■ About this task:
Reproduce the lines below exactly, from the one containing "The next variant" through the one containing "This site posed", both included. Leave out any pictures.

Data extracted from a collection
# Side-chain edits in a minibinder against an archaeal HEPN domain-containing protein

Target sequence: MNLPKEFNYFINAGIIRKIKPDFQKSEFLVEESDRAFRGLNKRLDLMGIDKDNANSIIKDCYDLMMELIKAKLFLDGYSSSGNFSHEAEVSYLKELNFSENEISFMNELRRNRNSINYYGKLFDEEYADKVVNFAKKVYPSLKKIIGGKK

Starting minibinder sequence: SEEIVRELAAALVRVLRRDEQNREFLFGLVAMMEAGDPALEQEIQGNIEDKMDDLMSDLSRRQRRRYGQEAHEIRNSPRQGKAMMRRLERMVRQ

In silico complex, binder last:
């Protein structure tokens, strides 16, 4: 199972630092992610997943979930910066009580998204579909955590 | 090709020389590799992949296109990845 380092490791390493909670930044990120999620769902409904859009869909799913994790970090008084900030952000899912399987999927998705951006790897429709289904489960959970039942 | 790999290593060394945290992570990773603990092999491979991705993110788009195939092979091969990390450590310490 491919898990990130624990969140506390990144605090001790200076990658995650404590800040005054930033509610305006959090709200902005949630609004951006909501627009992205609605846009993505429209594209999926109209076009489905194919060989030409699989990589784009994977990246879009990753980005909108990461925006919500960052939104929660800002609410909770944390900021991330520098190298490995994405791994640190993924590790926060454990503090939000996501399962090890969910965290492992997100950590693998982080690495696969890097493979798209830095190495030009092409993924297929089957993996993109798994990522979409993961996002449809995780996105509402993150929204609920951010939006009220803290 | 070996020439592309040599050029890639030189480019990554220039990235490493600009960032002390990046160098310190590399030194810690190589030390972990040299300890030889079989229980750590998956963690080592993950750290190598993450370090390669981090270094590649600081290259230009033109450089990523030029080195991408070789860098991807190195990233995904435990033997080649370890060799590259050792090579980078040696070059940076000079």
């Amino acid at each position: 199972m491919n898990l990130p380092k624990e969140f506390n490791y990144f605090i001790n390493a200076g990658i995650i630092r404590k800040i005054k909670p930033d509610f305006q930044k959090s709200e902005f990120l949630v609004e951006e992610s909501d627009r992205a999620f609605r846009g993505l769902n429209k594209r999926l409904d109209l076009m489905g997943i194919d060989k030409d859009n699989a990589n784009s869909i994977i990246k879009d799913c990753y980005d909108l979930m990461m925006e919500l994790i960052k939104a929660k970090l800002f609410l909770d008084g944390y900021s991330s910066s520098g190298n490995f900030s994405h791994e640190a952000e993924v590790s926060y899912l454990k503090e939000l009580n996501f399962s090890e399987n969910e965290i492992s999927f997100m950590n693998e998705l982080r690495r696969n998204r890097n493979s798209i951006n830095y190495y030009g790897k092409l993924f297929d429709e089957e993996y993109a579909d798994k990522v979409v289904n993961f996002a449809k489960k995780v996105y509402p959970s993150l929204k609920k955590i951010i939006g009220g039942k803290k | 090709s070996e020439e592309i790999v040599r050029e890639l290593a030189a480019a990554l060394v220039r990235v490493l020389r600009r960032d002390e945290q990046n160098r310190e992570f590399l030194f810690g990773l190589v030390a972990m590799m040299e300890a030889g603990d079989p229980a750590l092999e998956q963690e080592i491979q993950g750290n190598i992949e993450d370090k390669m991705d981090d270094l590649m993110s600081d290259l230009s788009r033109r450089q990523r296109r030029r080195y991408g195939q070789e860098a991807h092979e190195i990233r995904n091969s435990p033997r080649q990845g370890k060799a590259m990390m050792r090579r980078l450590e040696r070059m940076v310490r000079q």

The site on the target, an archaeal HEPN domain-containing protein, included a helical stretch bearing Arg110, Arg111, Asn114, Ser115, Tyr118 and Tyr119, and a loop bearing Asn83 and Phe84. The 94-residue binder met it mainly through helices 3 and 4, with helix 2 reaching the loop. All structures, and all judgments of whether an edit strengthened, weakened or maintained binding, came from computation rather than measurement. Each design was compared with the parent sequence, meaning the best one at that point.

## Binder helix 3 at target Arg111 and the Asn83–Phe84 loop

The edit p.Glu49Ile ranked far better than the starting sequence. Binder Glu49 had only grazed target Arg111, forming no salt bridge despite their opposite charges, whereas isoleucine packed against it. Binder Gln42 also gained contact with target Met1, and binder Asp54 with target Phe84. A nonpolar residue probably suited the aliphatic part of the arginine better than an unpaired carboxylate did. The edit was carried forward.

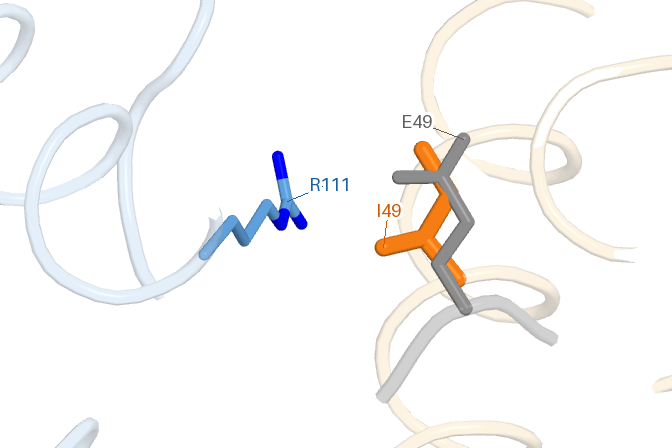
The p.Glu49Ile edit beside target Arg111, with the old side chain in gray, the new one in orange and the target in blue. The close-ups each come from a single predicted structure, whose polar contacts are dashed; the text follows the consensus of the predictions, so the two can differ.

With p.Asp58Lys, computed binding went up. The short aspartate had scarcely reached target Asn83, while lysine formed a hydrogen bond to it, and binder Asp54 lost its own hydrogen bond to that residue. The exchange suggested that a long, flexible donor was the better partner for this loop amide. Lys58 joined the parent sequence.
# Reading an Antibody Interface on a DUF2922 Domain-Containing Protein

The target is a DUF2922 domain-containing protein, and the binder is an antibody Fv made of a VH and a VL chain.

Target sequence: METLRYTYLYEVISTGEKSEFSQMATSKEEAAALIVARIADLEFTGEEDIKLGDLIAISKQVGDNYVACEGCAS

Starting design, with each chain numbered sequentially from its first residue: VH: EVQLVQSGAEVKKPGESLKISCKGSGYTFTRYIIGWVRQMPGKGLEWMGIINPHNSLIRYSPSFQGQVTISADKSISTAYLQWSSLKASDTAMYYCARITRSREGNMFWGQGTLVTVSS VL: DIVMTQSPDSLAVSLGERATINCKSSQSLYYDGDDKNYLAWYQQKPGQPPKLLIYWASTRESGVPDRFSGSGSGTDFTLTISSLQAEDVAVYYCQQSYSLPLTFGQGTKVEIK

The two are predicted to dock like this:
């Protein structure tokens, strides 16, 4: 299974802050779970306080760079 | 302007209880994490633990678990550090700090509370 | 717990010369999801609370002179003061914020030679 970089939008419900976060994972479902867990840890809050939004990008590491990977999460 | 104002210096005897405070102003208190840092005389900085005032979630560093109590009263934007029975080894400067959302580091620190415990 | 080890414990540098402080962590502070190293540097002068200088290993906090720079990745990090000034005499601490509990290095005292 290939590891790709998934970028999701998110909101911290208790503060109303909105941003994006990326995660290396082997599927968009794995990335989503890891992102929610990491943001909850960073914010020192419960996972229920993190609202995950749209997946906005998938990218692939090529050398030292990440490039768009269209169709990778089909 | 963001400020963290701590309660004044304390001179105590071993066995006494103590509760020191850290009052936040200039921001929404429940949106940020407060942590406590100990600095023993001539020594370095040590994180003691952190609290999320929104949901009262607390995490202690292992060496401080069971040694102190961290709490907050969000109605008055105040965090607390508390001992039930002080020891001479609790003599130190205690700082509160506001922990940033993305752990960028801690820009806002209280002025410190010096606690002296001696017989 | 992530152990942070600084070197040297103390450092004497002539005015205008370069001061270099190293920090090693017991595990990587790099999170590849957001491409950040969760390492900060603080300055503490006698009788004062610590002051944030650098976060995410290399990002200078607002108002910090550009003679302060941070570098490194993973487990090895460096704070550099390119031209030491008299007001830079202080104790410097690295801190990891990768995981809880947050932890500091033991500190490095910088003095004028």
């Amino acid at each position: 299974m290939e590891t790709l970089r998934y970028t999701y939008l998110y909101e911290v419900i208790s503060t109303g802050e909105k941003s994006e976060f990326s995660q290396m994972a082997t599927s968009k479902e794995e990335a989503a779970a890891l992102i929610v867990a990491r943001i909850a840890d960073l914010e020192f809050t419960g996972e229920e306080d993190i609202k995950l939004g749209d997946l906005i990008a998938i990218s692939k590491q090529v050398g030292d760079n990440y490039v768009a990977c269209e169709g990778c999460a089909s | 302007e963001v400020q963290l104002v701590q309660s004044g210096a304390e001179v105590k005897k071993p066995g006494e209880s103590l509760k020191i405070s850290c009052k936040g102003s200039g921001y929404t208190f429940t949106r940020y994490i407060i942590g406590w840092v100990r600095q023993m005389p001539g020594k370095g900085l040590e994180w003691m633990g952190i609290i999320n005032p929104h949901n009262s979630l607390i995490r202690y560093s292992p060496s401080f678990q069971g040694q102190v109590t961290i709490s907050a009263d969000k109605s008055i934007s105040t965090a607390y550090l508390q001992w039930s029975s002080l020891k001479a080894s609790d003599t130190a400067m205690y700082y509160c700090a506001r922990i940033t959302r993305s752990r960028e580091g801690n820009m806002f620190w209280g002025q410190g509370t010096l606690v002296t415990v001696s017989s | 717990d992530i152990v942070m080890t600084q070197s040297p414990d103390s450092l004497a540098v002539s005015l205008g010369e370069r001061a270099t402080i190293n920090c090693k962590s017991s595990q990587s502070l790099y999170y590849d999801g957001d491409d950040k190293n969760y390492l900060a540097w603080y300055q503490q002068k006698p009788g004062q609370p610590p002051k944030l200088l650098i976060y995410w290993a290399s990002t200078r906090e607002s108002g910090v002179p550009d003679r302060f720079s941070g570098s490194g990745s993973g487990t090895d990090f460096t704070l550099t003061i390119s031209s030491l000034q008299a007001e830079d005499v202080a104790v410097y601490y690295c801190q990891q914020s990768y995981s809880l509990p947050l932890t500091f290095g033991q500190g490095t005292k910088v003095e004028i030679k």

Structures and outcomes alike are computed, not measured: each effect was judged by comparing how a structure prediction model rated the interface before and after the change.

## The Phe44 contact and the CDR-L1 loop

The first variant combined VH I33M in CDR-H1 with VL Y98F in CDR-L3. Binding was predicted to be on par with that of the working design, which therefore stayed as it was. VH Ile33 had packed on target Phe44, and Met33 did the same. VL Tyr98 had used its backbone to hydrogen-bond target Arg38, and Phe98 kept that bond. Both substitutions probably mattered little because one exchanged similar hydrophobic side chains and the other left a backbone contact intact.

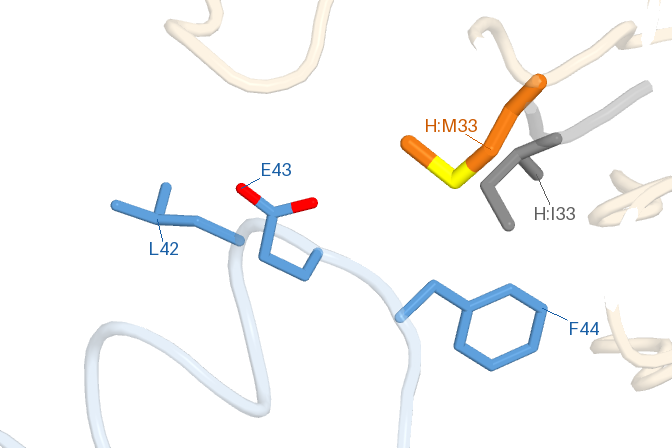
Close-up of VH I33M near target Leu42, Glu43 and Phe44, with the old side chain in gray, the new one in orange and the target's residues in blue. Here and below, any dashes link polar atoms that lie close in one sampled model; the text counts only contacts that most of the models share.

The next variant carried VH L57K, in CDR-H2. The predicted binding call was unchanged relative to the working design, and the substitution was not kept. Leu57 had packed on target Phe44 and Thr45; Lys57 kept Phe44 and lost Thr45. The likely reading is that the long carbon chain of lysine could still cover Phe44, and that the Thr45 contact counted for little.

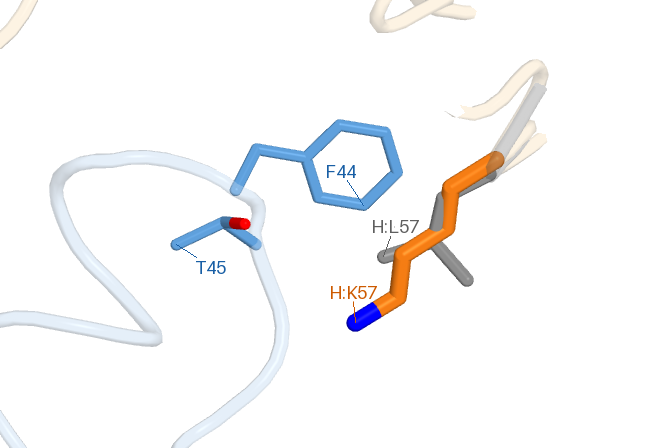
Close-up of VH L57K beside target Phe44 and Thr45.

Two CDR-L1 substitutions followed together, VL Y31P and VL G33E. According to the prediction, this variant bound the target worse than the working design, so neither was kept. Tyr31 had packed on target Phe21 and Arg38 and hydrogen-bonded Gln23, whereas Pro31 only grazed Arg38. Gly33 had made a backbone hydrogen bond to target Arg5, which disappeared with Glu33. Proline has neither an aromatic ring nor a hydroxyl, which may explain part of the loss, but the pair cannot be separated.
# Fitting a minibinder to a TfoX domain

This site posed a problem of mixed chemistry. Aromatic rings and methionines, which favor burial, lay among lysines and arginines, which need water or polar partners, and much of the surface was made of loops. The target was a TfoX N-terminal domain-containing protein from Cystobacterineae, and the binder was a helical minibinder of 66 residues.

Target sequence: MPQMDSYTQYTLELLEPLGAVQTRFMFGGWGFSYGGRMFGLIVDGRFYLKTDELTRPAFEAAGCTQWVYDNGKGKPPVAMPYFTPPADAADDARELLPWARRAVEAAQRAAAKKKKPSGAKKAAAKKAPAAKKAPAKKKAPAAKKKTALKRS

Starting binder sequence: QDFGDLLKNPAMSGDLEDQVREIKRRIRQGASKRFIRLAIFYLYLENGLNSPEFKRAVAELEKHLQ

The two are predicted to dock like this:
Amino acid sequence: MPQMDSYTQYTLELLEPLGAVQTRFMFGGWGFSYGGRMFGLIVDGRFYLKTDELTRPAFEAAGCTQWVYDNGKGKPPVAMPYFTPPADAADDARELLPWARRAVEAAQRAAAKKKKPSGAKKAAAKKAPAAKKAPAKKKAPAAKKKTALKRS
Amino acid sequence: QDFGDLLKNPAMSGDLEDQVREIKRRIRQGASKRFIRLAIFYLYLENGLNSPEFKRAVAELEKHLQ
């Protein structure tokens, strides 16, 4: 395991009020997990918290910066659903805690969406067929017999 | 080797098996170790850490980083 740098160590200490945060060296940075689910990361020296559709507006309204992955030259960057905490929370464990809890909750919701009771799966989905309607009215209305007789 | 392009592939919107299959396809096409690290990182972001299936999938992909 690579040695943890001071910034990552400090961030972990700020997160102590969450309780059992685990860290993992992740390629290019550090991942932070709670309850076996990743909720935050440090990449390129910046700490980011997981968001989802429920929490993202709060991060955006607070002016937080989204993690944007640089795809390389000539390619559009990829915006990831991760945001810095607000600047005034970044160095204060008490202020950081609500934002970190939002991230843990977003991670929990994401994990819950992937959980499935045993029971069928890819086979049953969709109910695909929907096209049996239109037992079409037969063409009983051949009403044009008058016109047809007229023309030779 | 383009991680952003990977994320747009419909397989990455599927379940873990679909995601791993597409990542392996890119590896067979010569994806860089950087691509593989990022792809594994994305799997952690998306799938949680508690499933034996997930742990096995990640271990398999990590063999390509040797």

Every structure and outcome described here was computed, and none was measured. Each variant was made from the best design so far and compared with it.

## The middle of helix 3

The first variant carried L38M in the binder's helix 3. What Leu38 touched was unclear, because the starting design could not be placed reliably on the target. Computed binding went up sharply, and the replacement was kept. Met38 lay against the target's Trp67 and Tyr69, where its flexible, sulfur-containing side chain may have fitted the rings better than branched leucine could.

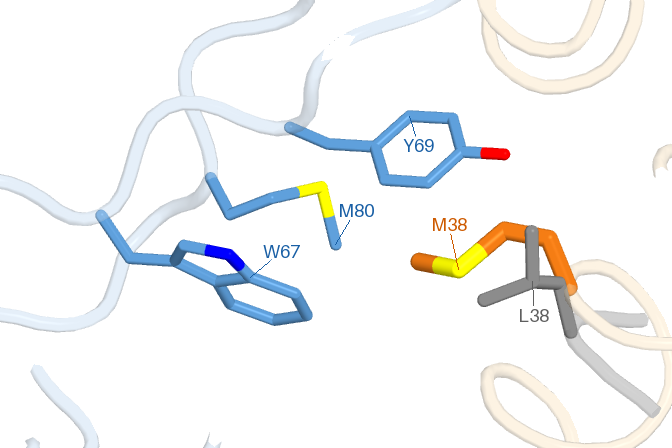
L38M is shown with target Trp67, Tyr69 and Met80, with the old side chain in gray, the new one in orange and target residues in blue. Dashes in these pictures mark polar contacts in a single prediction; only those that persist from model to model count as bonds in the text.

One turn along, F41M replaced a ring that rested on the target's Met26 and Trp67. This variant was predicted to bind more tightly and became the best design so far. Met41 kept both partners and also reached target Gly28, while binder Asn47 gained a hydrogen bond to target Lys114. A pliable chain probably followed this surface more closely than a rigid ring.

■ Exercise output:
The next variant carried VH L57K, in CDR-H2. The predicted binding call was unchanged relative to the working design, and the substitution was not kept. Leu57 had packed on target Phe44 and Thr45; Lys57 kept Phe44 and lost Thr45. The likely reading is that the long carbon chain of lysine could still cover Phe44, and that the Thr45 contact counted for little.

Close-up of VH L57K beside target Phe44 and Thr45.

Two CDR-L1 substitutions followed together, VL Y31P and VL G33E. According to the prediction, this variant bound the target worse than the working design, so neither was kept. Tyr31 had packed on target Phe21 and Arg38 and hydrogen-bonded Gln23, whereas Pro31 only grazed Arg38. Gly33 had made a backbone hydrogen bond to target Arg5, which disappeared with Glu33. Proline has neither an aromatic ring nor a hydroxyl, which may explain part of the loss, but the pair cannot be separated.
# Fitting a minibinder to a TfoX domain

This site posed a problem of mixed chemistry. Aromatic rings and methionines, which favor burial, lay among lysines and arginines, which need water or polar partners, and much of the surface was made of loops. The target was a TfoX N-terminal domain-containing protein from Cystobacterineae, and the binder was a helical minibinder of 66 residues.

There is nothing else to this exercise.